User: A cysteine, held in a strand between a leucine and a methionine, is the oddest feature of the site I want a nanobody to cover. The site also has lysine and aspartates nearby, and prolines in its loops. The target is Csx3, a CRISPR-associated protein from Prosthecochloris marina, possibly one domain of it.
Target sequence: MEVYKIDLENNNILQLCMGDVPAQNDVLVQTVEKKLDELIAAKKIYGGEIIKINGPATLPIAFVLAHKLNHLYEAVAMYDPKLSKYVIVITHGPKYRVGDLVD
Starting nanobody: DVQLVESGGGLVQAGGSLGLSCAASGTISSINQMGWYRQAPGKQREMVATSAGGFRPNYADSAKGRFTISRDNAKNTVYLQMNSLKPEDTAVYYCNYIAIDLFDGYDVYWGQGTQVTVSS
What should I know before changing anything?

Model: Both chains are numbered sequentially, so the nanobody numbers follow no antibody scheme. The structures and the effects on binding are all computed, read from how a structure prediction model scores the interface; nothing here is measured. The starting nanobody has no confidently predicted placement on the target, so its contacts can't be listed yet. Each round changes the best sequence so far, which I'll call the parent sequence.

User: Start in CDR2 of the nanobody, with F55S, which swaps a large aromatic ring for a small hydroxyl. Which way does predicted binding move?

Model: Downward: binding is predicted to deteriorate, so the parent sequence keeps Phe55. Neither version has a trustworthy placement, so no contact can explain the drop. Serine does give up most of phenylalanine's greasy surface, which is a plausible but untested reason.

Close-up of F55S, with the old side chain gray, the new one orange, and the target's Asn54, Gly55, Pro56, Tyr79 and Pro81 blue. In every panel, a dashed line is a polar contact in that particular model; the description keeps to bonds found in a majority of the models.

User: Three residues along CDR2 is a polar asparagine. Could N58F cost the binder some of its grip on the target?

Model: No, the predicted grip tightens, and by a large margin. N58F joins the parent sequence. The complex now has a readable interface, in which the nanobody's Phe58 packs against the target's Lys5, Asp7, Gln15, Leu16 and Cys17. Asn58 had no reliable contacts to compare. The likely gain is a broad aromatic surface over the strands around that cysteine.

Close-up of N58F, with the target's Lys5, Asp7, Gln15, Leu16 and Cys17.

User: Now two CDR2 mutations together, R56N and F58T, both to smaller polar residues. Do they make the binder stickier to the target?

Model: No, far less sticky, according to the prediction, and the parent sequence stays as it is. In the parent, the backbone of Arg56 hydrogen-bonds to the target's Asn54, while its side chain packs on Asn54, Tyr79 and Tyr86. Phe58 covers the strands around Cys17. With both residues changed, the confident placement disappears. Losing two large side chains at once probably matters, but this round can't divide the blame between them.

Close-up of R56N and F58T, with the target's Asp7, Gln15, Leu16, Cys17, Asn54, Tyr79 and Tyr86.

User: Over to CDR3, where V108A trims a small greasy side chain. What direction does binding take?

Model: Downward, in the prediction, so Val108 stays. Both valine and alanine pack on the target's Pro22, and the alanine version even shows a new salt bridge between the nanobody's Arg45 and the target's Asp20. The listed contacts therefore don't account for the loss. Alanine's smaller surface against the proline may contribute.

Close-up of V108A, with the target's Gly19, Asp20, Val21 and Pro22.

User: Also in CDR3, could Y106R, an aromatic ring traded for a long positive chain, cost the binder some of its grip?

========================

● Action item
Copy whichever lines in the listing above contain the word "large".

● Response to this exercise
User: Start in CDR2 of the nanobody, with F55S, which swaps a large aromatic ring for a small hydroxyl. Which way does predicted binding move?
Model: No, the predicted grip tightens, and by a large margin. N58F joins the parent sequence. The complex now has a readable interface, in which the nanobody's Phe58 packs against the target's Lys5, Asp7, Gln15, Leu16 and Cys17. Asn58 had no reliable contacts to compare. The likely gain is a broad aromatic surface over the strands around that cysteine.
Model: No, far less sticky, according to the prediction, and the parent sequence stays as it is. In the parent, the backbone of Arg56 hydrogen-bonds to the target's Asn54, while its side chain packs on Asn54, Tyr79 and Tyr86. Phe58 covers the strands around Cys17. With both residues changed, the confident placement disappears. Losing two large side chains at once probably matters, but this round can't divide the blame between them.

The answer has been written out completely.